Сколько я пробыл без сознания, не знаю. Снилась мне бесконечная череда медицинских мучений. Меня совали в сканеры, которые невыносимо громко жужжали и гудели вокруг меня, в меня тыкали хирургическими инструментами, которые бурили мне живот и дырявили желудок, а потом придавили какими-то тяжелыми металлическими покрывалами не хуже бедняги Джайлса Кори, которого во время гонений на Салемских ведьм пытали, завалив камнями. Говорят, Кори мучили два дня без перерыва; подозреваю, что мой беспокойный сон длился не меньше.
Когда я очнулся, то увидел перед собой не Наоми, а какого-то старика в серебряных очках, с растрепанной шевелюрой и длинной белой бородой в тон халату.
– Я доктор Питерс, – сказал он.
– Где моя жена?
– Ей сюда нельзя. Нам с вами надо поговорить наедине.

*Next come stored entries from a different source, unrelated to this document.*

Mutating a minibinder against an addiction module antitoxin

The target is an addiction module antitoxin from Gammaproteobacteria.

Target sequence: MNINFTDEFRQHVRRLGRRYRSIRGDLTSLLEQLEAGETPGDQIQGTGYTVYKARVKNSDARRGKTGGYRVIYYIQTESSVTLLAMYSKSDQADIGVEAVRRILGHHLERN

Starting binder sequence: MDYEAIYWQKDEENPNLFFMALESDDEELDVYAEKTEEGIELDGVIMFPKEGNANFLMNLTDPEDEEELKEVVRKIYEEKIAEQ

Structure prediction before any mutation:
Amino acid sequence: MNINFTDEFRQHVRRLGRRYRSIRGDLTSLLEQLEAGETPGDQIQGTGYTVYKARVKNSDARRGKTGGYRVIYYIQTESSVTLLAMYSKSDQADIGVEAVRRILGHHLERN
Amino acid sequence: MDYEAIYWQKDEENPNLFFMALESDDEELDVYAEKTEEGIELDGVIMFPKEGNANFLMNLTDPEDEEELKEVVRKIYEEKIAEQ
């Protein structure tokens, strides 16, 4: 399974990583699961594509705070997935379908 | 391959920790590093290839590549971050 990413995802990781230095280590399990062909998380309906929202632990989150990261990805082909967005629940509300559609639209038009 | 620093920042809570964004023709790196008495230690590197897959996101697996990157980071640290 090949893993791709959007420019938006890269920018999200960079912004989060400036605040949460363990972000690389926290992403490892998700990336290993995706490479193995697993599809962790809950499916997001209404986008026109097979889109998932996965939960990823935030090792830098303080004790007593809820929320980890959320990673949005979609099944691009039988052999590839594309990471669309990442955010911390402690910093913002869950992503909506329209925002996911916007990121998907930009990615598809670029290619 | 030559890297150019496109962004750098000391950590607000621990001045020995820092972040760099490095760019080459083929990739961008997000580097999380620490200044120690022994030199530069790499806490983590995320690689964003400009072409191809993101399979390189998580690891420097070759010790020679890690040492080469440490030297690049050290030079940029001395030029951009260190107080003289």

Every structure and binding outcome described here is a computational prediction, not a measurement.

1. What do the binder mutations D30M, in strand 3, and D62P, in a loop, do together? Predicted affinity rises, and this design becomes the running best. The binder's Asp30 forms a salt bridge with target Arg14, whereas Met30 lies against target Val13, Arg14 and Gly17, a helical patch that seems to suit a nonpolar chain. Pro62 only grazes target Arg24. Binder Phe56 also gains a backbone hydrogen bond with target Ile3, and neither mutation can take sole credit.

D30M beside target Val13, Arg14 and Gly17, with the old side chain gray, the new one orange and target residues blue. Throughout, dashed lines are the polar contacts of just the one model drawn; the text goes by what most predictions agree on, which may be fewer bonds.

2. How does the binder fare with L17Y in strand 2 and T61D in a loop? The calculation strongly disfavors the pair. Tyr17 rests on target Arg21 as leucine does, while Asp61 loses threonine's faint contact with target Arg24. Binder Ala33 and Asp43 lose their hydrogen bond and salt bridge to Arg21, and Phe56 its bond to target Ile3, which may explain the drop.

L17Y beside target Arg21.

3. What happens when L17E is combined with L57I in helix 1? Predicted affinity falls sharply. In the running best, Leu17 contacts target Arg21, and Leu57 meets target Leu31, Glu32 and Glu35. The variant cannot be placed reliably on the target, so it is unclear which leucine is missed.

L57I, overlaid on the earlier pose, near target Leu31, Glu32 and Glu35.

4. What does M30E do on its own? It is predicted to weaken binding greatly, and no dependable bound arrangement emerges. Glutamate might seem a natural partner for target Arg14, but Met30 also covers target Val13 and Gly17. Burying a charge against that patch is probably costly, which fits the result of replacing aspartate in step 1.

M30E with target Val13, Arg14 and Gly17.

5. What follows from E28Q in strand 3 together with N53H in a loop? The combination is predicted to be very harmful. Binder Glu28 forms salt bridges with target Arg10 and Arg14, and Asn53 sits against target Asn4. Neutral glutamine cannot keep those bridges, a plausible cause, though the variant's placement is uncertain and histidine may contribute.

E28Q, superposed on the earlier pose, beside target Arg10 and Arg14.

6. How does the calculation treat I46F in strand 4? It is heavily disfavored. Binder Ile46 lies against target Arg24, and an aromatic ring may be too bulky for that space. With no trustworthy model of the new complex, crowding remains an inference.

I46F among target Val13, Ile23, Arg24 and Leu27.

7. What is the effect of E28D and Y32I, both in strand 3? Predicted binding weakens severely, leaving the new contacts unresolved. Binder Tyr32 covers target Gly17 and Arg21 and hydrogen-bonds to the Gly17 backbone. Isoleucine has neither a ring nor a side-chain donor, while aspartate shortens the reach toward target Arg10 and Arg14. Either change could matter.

Мы были не там, где я заснул. Ни следа суеты и писка больницы – только что-то очень похожее на музыку для медитаций. Комната была просторная, и кроме койки, на которой я лежал, в ней не было ничего – только стул и тумбочка. В углу виднелась закрытая дверь. Стены были голые, не считая большого плаката прямо напротив меня. На плакате красовался величественный, но неестественно яркий горный хребет, а на его фоне – слова: «Никогда не сдавайтесь, никогда не сдавайтесь, никогда, никогда, никогда». Черчилль, подумал я [655] Winston Churchill, «Never Give In, Never (речь в Харроу)», National Churchill Museum, www.nationalchurchillmuseum.org/never-give-in-never-never-never.html, 29 октября 1941 года.
.
– У вас была четвертая стадия рака желудка с метастазами, – сказал старик. – У вас отказали органы, потом остановилось сердце, но теперь вы здоровы.
– Здоров?!
– Да, по просьбе вашей жены ваш мозг был сохранен. Теперь он живет на системе жизнеобеспечения и будет жить сколько угодно. Все самое главное в вас удалось сохранить, а тело больше не будет вас обременять.